说是自己想的?那等于是在侮辱夏清月的智商。她会立刻明白,自己不仅在工作上搞小动作,人品上更是个喜欢揽功的无耻之徒。
说是林默写的?那等于是不打自招,承认了自己让新人代笔,并且默许了这份有“问题”的纪要呈送上来。这暴露出的,是自己能力的缺失和心胸的狭隘。
他感觉额头上已经有冷汗渗出,顺着鬓角滑落,带来一阵冰凉的痒意。办公室里的空调明明开得很足,他却觉得像是置身于三伏天的烈日之下,无所遁形。
他的沉默,已经说明了一切。
夏清月看着他瞬间煞白的脸,和那双写满了惊惶与混乱的眼睛,眼神中的探究,渐渐化为了一丝难以掩饰的失望。
她不再追问,只是将那份纪要轻轻推到一边。
“办公厅是市政府的中枢,综合一处更是核心中的核心。”她的声音冷了下来,每一个字都像是冰珠,砸在钱文海的心上,“在这里工作,能力是基础,心胸和格局,才是关键。我不希望看到,有人把小聪明,用到同事身上。”
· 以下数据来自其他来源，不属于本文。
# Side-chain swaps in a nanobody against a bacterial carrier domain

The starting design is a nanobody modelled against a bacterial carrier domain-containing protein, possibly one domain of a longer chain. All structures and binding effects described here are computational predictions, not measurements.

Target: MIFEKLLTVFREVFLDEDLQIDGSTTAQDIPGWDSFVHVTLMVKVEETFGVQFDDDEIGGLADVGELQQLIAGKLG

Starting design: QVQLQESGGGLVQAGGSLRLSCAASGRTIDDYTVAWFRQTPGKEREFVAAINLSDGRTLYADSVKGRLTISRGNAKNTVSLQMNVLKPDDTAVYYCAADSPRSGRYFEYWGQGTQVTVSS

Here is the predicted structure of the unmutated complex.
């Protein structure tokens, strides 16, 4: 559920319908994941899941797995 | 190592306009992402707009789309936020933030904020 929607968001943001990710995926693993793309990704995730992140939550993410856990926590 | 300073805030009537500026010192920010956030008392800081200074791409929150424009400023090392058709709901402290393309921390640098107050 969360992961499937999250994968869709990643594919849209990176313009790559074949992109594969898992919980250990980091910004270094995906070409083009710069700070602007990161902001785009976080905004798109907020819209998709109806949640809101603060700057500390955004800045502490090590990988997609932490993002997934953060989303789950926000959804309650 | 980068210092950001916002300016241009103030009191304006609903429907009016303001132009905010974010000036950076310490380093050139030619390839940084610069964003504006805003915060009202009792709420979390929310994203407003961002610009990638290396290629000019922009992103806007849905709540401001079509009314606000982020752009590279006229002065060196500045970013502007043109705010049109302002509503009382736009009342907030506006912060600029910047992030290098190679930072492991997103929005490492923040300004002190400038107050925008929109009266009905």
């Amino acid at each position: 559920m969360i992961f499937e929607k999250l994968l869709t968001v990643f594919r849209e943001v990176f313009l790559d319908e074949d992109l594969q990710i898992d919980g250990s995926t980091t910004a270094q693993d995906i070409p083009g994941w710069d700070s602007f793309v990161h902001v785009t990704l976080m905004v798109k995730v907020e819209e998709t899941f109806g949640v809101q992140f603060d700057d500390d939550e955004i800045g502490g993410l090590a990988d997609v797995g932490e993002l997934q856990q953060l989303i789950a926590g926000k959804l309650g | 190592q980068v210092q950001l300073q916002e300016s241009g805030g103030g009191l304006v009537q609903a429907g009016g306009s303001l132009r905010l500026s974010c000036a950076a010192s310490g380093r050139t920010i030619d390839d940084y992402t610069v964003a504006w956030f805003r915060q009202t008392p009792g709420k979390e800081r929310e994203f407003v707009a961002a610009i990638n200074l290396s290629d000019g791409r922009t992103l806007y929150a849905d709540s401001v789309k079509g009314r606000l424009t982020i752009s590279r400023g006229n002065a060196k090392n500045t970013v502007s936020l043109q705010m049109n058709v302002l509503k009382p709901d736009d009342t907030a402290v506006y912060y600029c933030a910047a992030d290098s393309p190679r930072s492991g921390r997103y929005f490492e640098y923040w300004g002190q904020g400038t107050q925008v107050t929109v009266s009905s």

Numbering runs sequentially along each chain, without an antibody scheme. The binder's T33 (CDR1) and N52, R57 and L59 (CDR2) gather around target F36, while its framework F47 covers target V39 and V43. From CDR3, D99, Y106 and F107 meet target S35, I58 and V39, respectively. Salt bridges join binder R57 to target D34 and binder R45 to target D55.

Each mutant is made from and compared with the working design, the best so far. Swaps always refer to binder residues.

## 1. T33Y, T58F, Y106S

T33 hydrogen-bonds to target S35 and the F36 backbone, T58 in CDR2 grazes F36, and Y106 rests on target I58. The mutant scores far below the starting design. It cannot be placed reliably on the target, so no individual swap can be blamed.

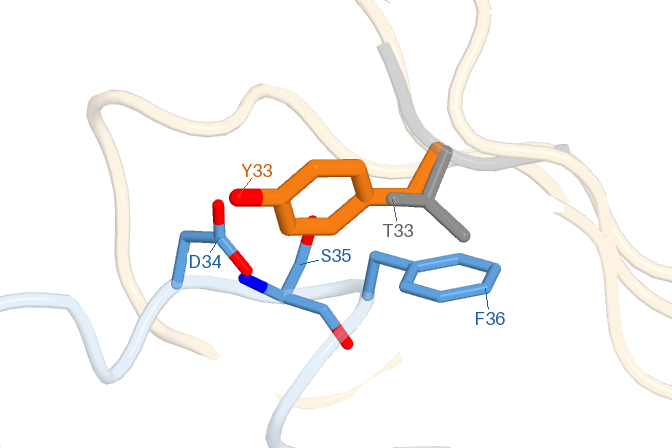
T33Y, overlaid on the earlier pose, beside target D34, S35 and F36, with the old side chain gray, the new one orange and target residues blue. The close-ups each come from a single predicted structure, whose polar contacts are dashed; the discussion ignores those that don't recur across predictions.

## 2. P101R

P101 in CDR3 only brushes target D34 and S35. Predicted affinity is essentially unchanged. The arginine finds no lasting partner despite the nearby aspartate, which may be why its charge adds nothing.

“市长,我……”钱文海猛地站起身,想要解释,却发现任何解释都显得那么苍白无力。
“你什么都不用说。”夏清月打断了他,语气里带着一丝不容置喙的疲惫,“今天这事,下不为例。你出去吧,我累了。”
钱文海的身体晃了一下,感觉全身的力气都被抽空了。
他知道,自己完了。
夏清月没有咆哮,没有怒斥,但这几句平静的话,比任何严厉的批评都更让他恐惧。它意味着,他这两年来,在市长面前苦心经营的“得力干将”、“心腹臂膀”的形象,在这一刻,已经轰然倒塌。
信任,一旦出现裂痕,就再也无法弥补。
他不知道自己是怎么走出市长办公室的。当办公室厚重的门在他身后合上时,他才发现,自己那件昂贵的衬衫,后背已经完全被冷汗浸透,黏糊糊地贴在皮肤上,又湿又冷。
走廊里的灯光,照在他失魂落魄的脸上,显得惨白一片。
他回头看了一眼那扇紧闭的门,门后,是那个决定着他政治前途的女人。他仿佛能穿透门板,看到她拿起电话,用清冷而果决的声音,下达着新的指令。
而办公室里,夏清月确实拿起了桌上的红色电话。
她看着那份被自己推到一旁的会议纪要,目光在那个多余的逗号上停留了片刻,嘴角,竟罕见地勾起了一抹极淡、却又饶有兴味的弧度。
这个叫林默的年轻人……真是一只披着兔子皮的小狐狸。
她按下了几个数字,电话很快被接通。
“喂,请帮我接地方志办公室。”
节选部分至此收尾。